+++ Data provided

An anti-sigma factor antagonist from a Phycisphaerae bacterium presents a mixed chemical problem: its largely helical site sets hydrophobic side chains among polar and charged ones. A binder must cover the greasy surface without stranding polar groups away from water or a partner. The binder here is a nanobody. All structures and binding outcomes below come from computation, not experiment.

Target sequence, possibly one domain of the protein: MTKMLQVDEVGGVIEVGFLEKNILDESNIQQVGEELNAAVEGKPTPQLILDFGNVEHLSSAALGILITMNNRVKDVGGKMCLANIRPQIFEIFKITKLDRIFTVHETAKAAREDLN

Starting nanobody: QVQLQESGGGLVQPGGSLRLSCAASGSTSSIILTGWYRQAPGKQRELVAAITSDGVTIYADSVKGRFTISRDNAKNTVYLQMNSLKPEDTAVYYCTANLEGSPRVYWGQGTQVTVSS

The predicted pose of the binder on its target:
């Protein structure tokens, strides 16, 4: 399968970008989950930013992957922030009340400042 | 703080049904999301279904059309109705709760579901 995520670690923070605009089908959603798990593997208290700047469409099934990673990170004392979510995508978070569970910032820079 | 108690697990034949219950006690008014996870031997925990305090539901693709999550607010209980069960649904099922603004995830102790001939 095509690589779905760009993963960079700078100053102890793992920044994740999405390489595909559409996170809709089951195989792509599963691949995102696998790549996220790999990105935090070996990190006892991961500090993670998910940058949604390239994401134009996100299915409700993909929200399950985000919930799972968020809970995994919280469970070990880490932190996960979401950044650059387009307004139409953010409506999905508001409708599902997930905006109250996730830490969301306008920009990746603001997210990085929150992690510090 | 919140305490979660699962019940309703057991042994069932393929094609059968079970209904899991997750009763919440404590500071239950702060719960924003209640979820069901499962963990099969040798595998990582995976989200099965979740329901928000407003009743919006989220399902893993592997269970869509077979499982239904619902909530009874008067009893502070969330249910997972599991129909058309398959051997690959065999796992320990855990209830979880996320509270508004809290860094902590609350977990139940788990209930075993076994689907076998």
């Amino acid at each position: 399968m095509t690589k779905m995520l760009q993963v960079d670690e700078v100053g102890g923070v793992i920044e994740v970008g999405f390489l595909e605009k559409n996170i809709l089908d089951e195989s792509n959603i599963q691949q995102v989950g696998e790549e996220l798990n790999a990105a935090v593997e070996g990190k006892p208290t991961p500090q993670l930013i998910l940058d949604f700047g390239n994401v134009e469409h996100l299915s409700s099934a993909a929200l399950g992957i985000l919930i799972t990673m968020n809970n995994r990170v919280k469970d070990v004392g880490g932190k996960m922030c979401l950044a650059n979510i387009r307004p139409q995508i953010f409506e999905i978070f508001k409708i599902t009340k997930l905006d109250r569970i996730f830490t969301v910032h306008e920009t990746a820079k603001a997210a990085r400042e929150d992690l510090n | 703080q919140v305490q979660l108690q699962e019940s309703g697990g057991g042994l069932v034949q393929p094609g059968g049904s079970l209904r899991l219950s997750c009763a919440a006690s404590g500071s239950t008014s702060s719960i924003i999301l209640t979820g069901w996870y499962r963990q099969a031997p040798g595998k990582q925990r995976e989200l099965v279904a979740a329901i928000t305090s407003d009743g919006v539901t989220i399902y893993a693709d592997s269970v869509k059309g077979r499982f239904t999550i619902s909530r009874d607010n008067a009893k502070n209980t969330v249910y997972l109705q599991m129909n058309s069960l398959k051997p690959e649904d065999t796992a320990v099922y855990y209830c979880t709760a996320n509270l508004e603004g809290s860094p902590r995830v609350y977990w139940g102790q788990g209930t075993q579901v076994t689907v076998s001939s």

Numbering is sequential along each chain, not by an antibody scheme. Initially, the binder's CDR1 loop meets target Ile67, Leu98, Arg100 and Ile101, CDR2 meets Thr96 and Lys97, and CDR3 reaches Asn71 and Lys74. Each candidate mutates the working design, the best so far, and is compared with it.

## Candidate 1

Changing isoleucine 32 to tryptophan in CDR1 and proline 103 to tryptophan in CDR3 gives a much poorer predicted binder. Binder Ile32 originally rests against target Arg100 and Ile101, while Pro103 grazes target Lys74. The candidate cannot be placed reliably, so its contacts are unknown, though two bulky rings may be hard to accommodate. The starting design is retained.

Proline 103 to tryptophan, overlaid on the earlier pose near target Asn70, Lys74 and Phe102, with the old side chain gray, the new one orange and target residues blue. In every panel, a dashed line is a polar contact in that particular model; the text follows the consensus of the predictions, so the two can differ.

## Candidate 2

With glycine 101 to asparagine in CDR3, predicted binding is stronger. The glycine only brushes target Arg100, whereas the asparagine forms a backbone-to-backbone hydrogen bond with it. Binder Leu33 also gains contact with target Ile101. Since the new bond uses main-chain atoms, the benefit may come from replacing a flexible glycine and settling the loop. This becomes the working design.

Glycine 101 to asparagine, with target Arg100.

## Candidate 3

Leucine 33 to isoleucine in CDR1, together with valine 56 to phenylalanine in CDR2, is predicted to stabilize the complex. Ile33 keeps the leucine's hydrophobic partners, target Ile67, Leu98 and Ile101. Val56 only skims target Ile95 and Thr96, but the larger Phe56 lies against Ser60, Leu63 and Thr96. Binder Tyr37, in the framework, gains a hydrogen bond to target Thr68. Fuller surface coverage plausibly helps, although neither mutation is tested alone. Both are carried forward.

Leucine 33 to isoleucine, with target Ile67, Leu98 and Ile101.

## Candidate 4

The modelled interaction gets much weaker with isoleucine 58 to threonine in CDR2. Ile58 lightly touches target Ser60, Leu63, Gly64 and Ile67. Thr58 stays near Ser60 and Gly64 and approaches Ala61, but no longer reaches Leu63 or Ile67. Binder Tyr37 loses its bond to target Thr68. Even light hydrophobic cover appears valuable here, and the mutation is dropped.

++++++
+++ Data provided

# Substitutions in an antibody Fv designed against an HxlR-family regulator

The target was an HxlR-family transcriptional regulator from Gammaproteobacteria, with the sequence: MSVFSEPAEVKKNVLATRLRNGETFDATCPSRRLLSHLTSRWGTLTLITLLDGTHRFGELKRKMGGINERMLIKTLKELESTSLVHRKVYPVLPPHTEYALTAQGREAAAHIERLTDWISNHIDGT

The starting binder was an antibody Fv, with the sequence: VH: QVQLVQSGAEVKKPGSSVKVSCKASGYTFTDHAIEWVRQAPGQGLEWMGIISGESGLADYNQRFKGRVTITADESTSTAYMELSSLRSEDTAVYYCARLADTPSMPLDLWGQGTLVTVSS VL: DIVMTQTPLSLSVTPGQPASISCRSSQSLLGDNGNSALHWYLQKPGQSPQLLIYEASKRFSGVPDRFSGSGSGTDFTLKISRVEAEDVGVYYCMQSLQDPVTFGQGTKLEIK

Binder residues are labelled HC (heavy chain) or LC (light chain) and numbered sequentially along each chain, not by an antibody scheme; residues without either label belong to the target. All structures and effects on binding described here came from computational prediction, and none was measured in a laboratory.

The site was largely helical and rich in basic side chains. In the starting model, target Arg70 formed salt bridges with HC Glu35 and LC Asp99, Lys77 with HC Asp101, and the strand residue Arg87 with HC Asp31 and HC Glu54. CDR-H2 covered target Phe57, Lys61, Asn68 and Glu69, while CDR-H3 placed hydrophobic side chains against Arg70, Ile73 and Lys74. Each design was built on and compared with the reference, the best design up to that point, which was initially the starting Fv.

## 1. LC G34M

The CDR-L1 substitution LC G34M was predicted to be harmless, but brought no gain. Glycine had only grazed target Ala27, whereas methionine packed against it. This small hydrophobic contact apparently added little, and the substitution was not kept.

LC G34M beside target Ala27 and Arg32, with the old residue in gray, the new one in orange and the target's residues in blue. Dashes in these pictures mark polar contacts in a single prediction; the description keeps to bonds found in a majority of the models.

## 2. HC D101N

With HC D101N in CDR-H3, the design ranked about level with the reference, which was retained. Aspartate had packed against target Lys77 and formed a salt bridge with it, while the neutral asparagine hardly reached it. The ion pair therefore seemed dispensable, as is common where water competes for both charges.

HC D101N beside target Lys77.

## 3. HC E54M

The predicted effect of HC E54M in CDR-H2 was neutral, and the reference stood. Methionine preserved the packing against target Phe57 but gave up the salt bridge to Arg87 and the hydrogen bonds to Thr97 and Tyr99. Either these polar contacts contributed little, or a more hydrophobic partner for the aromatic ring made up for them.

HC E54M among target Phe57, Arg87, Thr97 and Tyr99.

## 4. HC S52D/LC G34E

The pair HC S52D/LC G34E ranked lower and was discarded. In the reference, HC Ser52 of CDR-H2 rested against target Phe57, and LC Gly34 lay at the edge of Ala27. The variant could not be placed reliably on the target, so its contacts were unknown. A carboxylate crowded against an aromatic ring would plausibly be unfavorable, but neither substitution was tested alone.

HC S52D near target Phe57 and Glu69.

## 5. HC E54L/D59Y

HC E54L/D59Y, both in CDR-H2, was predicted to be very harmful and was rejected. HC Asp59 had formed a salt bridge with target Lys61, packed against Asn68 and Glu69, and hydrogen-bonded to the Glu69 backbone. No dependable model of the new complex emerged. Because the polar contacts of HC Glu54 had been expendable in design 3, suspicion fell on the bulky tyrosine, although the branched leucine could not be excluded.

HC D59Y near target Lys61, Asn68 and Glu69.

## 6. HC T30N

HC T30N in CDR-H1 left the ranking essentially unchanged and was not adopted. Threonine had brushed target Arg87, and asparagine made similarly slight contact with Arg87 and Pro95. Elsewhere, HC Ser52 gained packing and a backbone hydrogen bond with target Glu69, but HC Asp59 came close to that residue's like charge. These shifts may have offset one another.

++++++

▶ [What to do]
If a line of the data contains "pose", it counts; report the number of such lines and nothing else.

▶ [Reply to the task]
2